On connaissait déjà le Dictionnaire amoureux du vin de Bernard Pivot, mais aussi de la Grèce, du rugby, des chats et autres jardins : un projet quasi encyclopédique se dessine avec les Éditions Plon…
René Guitton – à ne pas confondre avec le philosophe et académicien Jean Guitton (1901-1999) – est un écrivain et essayiste, spécialiste passionné des monothéismes et engagé dans la défense des opprimés du Moyen-Orient « Ces chrétiens qu’on assassine » ou encore le livre à la mémoire des moines de Tibhirine « Si nous nous taisons… ».
Connaissant la fascination parfois mêlée d’appréhension des Occidentaux pour ces contrées mystérieuses et agitées, le sujet ne peut que plaire surtout par les temps qui courent et la réelle difficulté à voyager sereinement dans ces contrées somme toute proches.
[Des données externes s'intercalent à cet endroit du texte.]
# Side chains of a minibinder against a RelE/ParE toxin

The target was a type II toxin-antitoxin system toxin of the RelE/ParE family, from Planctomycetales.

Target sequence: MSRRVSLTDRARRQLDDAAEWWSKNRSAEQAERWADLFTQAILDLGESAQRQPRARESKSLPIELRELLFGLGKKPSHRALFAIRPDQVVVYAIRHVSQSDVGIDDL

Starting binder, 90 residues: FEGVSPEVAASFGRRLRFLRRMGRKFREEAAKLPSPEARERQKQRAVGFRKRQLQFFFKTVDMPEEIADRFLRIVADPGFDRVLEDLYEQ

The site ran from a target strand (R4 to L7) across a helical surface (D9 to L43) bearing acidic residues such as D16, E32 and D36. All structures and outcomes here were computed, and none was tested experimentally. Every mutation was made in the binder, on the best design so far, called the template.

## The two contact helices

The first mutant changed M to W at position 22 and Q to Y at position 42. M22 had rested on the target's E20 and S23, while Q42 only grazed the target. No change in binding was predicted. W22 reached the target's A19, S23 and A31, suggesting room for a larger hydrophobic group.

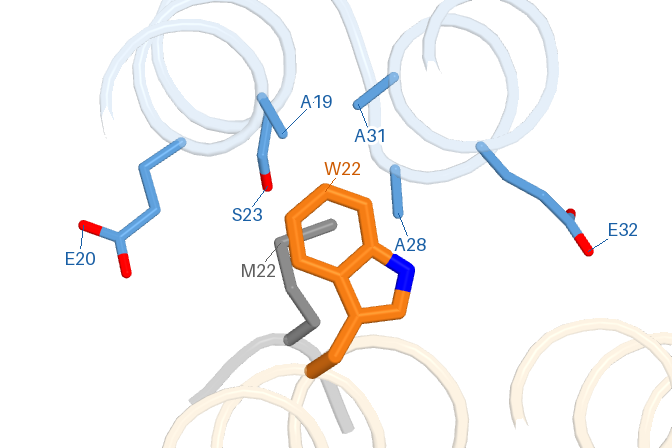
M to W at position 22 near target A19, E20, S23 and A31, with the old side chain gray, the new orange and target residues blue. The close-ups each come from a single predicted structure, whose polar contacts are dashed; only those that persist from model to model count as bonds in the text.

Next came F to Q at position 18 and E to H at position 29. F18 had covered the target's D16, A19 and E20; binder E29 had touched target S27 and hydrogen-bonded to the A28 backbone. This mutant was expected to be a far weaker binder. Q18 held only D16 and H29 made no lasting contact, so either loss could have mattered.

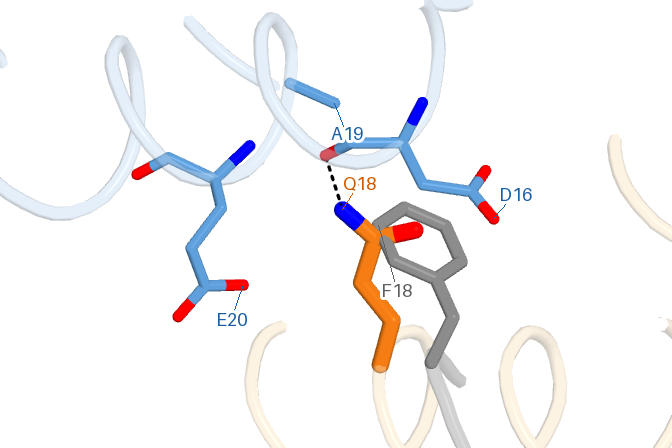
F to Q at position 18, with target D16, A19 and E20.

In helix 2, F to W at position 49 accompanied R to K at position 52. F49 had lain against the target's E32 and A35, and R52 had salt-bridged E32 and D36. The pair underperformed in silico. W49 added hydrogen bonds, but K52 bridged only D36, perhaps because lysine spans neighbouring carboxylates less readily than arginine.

Définir l’Orient varie selon l’interlocuteur : s’agit-il d’un simple espace géographique allant de la rive orientale d’Istanbul aux confins de l’Arabie ou de l’Iran à l’Éthiopie ? Aucune autre région du globe n’aura eu une influence comparable sur le devenir du monde moderne ; elle qui vit naître l’agriculture, l’écriture, les sciences, la médecine et les grandes religions dont nous sommes les héritiers. On remarquera au passage que cet Orient aujourd’hui divisé – non seulement par des frontières qui se jouent des peuples et par les derniers grands conflits de notre planète – recouvre peu ou prou l’éphémère empire d’Alexandre et aussi l’Empire Byzantin dit Romain d’Orient qui perdura jusqu’au XVe siècle, plus fragilisé par les avanies du monde catholique que par les Ottomans qui lui succédèrent.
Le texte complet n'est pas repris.